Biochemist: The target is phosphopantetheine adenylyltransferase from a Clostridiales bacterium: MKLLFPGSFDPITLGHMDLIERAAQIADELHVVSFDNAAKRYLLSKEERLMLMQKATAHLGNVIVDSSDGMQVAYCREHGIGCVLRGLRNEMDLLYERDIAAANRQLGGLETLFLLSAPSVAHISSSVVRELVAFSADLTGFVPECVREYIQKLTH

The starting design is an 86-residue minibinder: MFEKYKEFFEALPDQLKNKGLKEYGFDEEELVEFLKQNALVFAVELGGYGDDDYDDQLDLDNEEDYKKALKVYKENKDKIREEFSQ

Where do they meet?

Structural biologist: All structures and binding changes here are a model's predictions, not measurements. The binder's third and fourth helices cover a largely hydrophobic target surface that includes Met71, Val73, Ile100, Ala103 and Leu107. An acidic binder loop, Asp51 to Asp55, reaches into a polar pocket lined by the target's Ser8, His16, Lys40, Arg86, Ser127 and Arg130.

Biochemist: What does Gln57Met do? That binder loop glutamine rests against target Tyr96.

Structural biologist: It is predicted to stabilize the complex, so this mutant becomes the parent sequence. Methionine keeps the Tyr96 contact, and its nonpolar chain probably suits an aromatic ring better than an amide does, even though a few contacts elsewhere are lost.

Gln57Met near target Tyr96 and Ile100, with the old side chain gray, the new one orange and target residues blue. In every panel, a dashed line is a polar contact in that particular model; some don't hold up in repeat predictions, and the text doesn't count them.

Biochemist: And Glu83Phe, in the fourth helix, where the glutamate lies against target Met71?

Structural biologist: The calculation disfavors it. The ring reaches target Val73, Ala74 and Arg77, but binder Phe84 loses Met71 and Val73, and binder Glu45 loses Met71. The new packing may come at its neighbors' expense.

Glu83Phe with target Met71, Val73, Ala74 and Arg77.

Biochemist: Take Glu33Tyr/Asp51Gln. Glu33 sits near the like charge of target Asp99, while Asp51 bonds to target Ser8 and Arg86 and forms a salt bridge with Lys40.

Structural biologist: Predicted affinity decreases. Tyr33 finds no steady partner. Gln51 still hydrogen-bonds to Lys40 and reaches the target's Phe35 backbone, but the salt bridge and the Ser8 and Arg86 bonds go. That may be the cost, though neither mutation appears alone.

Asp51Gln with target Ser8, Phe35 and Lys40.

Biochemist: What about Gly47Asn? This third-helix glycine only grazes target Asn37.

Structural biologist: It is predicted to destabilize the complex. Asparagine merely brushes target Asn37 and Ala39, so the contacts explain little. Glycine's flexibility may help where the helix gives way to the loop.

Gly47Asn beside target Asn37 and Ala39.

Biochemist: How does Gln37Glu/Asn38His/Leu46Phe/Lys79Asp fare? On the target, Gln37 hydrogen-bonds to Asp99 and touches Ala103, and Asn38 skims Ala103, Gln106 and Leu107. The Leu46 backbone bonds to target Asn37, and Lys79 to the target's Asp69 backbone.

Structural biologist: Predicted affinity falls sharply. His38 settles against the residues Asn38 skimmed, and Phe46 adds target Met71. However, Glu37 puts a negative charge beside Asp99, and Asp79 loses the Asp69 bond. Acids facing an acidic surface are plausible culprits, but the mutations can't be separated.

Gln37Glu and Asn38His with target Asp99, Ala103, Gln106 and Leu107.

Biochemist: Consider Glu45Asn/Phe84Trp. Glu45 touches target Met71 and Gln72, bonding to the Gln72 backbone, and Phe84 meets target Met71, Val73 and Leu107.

= = = = =

■ Assigned task
Start at the first line of the entries and stop at the line that contains "Glu83Phe with target". Repeat every line in that span exactly, and nothing beyond it.

■ Problem solution
Biochemist: The target is phosphopantetheine adenylyltransferase from a Clostridiales bacterium: MKLLFPGSFDPITLGHMDLIERAAQIADELHVVSFDNAAKRYLLSKEERLMLMQKATAHLGNVIVDSSDGMQVAYCREHGIGCVLRGLRNEMDLLYERDIAAANRQLGGLETLFLLSAPSVAHISSSVVRELVAFSADLTGFVPECVREYIQKLTH

The starting design is an 86-residue minibinder: MFEKYKEFFEALPDQLKNKGLKEYGFDEEELVEFLKQNALVFAVELGGYGDDDYDDQLDLDNEEDYKKALKVYKENKDKIREEFSQ

Where do they meet?

Structural biologist: All structures and binding changes here are a model's predictions, not measurements. The binder's third and fourth helices cover a largely hydrophobic target surface that includes Met71, Val73, Ile100, Ala103 and Leu107. An acidic binder loop, Asp51 to Asp55, reaches into a polar pocket lined by the target's Ser8, His16, Lys40, Arg86, Ser127 and Arg130.

Biochemist: What does Gln57Met do? That binder loop glutamine rests against target Tyr96.

Structural biologist: It is predicted to stabilize the complex, so this mutant becomes the parent sequence. Methionine keeps the Tyr96 contact, and its nonpolar chain probably suits an aromatic ring better than an amide does, even though a few contacts elsewhere are lost.

Gln57Met near target Tyr96 and Ile100, with the old side chain gray, the new one orange and target residues blue. In every panel, a dashed line is a polar contact in that particular model; some don't hold up in repeat predictions, and the text doesn't count them.

Biochemist: And Glu83Phe, in the fourth helix, where the glutamate lies against target Met71?

Structural biologist: The calculation disfavors it. The ring reaches target Val73, Ala74 and Arg77, but binder Phe84 loses Met71 and Val73, and binder Glu45 loses Met71. The new packing may come at its neighbors' expense.

Glu83Phe with target Met71, Val73, Ala74 and Arg77.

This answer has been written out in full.